Mothers and fathers tend to coach and engage their sons toward the more masculine activities and chores, like playing sports or learning the basics of car maintenance – while encouraging their daughters toward more feminine activities like shopping, make-up and child care. These are hopelessly stereotypical – but I use them to illuminate. These roles are so deeply embedded that they are almost invisible to us.

Unless we don’t conform. Then we chafe under the expectations.

Coming of Age Rituals

Cultures from around the world celebrate a child’s coming of age.

In indigenous cultures, boys and girls go through challenges and experiences that bond them with the adults of their sex.  

Today, coming of age rituals are often associated with the family’s faith – and therefore conform to the religion’s definitions of gender. In some parts of the world, particularly in indigenous cultures, the ceremonies can be extreme – serving as harrowing transitions into adulthood. 

The World “Acts”

Babies are treated differently from the minute their sex is identified. People act differently, lower or raise their voices, hold them differently. The culture is preparing them for their assigned gender role.

We teach young boys how a boy is supposed to act – what he is supposed to do. And we teach young girls how to act like a girl. The world is alert to deviations. These role models can be hard to shake, even when a culture tries to introduce new expectations.  

We all can act. We all can learn and follow the protocol. Having predefined ways of handling situations can be good. It can bring order. But do we want to? Why should we? What’s at stake is belonging.
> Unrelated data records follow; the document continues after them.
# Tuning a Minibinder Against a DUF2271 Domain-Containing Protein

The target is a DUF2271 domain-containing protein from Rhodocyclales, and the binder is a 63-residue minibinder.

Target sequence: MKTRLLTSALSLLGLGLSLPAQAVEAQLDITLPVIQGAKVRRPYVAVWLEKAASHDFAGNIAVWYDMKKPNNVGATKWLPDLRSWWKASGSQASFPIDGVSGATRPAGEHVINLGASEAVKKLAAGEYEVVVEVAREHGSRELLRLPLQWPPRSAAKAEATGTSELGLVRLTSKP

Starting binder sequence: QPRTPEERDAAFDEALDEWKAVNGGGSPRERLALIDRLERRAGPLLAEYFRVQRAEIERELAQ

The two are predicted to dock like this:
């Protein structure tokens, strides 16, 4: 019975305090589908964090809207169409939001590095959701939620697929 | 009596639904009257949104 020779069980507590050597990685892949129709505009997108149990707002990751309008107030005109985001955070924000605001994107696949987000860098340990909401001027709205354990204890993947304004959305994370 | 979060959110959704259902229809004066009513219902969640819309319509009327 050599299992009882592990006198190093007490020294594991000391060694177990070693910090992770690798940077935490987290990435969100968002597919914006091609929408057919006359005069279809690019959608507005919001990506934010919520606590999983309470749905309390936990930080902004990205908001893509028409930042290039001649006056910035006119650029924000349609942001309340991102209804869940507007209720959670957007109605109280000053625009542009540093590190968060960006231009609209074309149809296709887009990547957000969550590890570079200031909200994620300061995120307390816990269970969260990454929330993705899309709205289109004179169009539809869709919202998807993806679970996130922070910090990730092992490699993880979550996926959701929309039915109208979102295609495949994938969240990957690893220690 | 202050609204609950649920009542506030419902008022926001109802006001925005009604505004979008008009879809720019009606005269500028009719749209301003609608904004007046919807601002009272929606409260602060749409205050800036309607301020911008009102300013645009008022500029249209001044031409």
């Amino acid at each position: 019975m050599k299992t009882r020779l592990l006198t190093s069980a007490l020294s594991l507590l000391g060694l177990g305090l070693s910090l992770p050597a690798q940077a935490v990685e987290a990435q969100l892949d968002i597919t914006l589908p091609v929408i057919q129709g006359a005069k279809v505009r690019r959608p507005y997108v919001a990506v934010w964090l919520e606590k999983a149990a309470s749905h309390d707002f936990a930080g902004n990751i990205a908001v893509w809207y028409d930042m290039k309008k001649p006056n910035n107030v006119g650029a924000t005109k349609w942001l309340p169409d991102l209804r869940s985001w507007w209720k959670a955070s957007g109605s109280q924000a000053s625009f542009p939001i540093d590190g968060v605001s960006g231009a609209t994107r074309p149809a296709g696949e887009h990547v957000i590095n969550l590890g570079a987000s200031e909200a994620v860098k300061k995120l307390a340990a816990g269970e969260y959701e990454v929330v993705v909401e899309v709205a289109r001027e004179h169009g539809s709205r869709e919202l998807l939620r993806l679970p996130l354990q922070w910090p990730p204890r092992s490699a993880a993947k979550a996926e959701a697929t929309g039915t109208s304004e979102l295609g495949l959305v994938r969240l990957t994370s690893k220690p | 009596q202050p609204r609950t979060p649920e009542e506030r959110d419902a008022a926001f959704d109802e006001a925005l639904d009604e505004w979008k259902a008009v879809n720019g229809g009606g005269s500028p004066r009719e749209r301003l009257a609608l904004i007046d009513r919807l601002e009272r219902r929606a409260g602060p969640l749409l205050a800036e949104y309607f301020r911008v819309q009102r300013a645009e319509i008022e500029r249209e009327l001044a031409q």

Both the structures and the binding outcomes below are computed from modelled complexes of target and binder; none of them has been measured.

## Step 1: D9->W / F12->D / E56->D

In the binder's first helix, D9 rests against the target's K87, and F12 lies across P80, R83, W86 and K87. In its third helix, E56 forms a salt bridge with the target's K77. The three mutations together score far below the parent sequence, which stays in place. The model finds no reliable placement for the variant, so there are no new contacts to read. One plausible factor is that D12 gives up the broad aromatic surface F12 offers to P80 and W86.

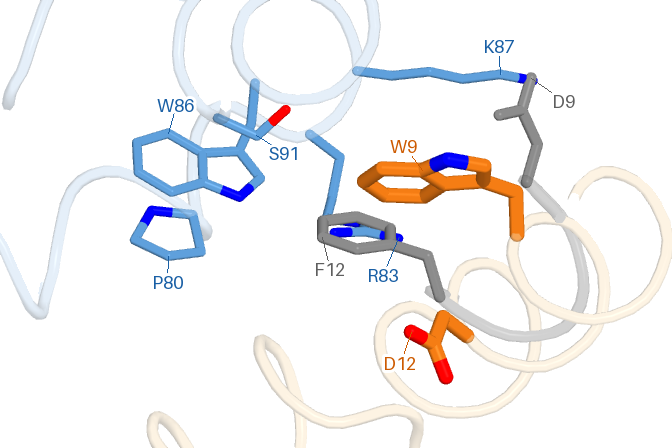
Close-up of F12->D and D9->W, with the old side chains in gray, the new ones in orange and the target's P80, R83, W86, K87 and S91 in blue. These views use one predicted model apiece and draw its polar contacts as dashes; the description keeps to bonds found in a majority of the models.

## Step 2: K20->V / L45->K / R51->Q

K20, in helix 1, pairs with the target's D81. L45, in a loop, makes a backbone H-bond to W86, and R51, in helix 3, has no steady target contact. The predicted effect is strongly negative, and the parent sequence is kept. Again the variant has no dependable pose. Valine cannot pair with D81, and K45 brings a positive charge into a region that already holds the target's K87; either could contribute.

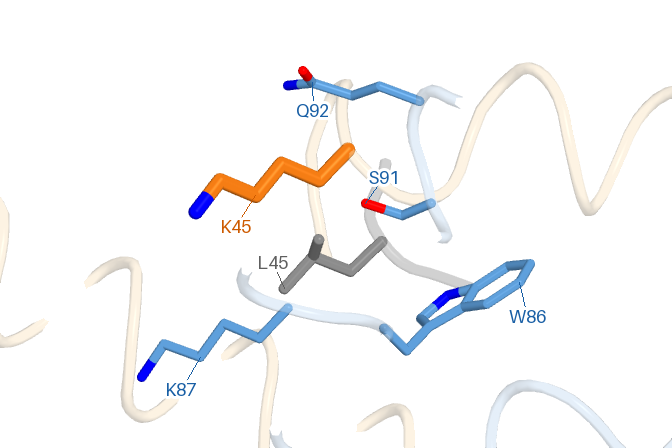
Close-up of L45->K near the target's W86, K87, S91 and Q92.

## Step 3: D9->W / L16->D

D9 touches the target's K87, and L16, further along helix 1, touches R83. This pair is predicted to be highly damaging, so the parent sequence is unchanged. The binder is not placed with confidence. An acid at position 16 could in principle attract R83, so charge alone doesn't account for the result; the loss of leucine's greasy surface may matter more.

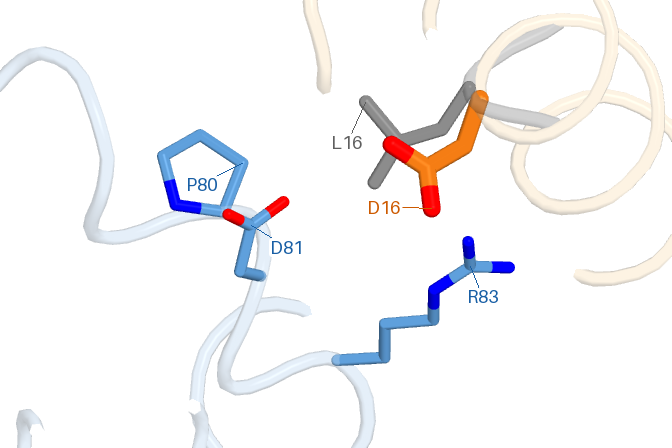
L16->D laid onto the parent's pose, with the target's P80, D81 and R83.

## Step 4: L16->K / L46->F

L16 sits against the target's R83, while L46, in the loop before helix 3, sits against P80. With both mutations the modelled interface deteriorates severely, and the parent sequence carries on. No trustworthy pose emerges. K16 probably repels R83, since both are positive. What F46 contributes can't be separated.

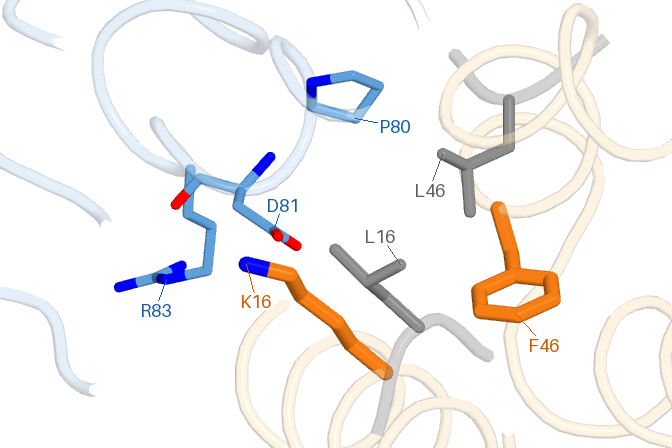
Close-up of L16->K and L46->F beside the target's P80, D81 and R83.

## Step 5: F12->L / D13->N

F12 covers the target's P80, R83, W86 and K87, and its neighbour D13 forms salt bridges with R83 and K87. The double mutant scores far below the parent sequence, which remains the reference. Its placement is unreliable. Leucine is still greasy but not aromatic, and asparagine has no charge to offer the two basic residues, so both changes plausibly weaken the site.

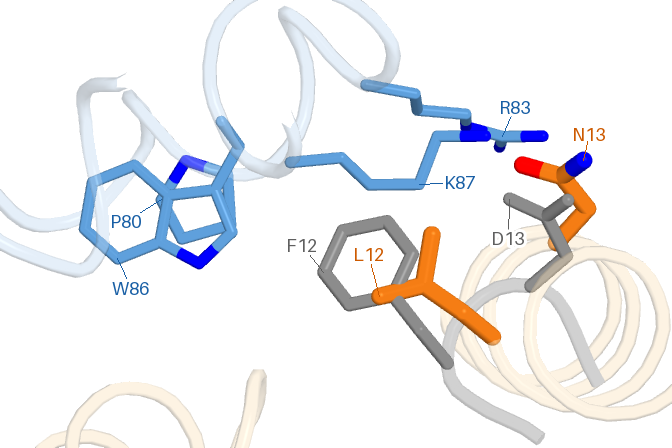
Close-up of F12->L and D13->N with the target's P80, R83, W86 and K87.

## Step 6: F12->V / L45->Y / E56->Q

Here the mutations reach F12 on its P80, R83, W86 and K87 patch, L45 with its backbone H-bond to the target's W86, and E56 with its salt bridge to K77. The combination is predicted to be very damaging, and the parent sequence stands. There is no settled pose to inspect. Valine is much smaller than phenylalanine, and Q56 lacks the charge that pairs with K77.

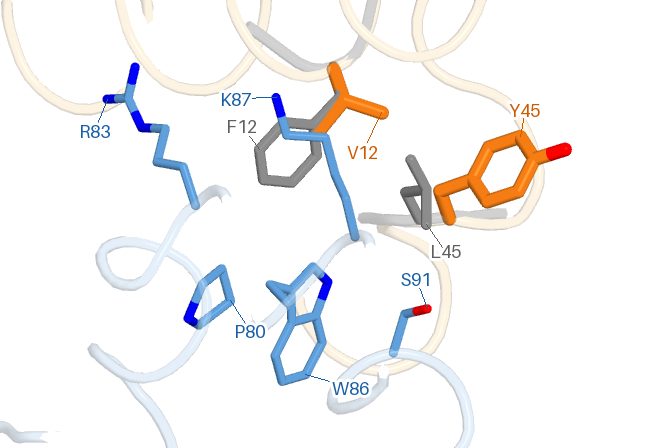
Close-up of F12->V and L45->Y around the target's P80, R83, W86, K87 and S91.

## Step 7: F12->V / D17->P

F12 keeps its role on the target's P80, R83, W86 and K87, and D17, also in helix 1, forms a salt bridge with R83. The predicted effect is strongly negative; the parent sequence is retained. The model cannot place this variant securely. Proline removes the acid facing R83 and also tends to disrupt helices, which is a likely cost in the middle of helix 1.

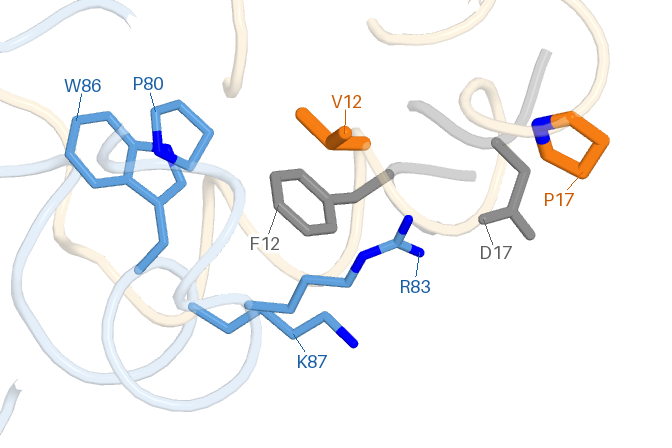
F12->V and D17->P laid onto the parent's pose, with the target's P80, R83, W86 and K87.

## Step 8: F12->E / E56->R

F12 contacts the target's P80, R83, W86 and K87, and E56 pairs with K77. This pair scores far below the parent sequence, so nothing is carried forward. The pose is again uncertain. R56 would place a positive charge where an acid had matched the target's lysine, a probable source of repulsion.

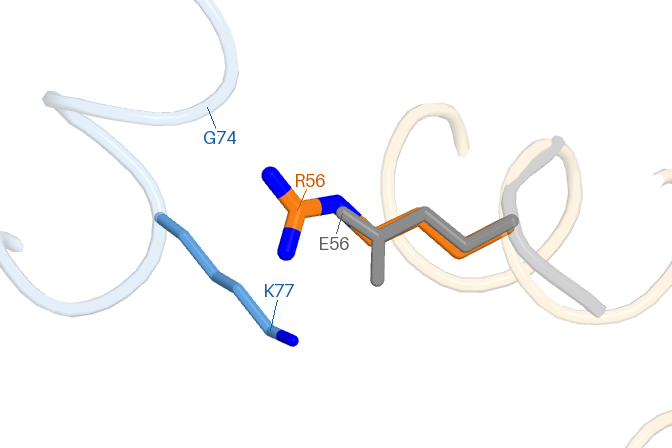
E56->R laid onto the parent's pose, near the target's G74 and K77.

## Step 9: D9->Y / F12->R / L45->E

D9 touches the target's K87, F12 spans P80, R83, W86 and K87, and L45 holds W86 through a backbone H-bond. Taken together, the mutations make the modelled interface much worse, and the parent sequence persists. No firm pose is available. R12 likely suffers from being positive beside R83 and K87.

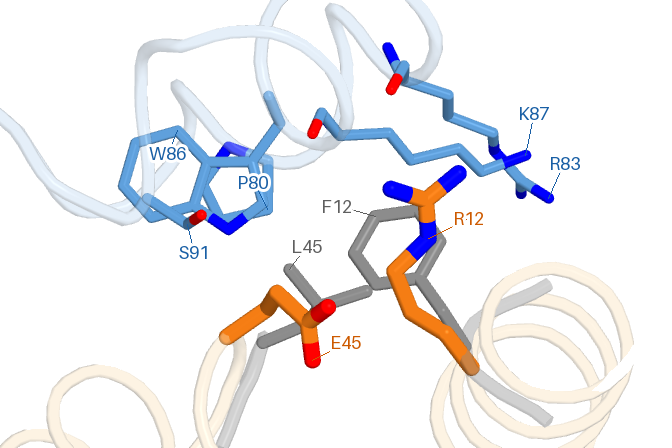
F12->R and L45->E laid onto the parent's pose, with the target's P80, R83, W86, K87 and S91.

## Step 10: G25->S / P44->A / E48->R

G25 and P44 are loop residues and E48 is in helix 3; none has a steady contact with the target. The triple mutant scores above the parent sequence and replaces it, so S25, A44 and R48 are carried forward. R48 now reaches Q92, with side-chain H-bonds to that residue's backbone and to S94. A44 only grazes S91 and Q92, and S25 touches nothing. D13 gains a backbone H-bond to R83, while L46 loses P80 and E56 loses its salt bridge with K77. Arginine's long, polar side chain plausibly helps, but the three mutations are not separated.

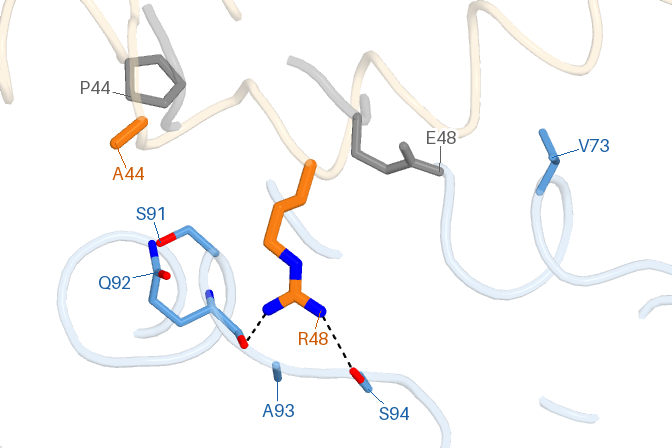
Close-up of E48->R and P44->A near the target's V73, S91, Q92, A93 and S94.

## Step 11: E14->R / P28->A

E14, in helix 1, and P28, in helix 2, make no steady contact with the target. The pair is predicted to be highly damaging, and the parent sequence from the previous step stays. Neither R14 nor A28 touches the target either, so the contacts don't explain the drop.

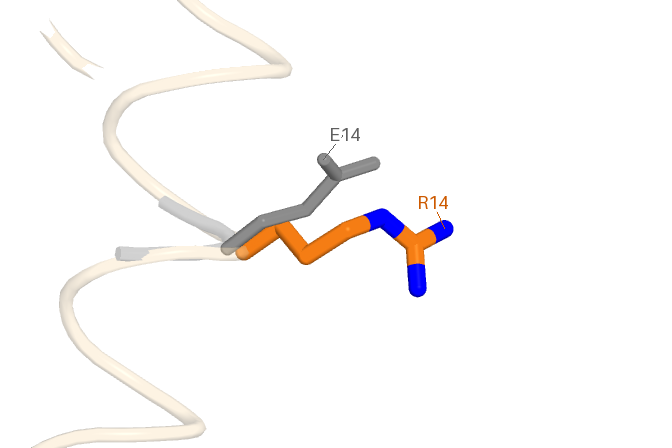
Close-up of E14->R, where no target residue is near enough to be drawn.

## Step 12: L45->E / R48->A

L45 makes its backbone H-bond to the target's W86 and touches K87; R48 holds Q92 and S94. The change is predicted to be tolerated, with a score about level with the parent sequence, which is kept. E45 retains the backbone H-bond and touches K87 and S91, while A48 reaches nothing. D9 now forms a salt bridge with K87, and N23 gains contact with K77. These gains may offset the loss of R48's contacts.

We all need time with members of our own sex. It begins early in families when the women and girls gather in one room and the men and boys move off to another spot. These warm and supportive gatherings help us see what being an adult really looks like. We feel their support for us.These connections can be strong and warm and fun – spanning generations. Young boys and girls get a deep sense of how the world works. The senior group helps – or at least tries to help. But, for those children who don’t conform to the norm, these gatherings can be fraught with anxiety. How much and how long should I play along with what the group wants? What will happen to me if I break with their expectations?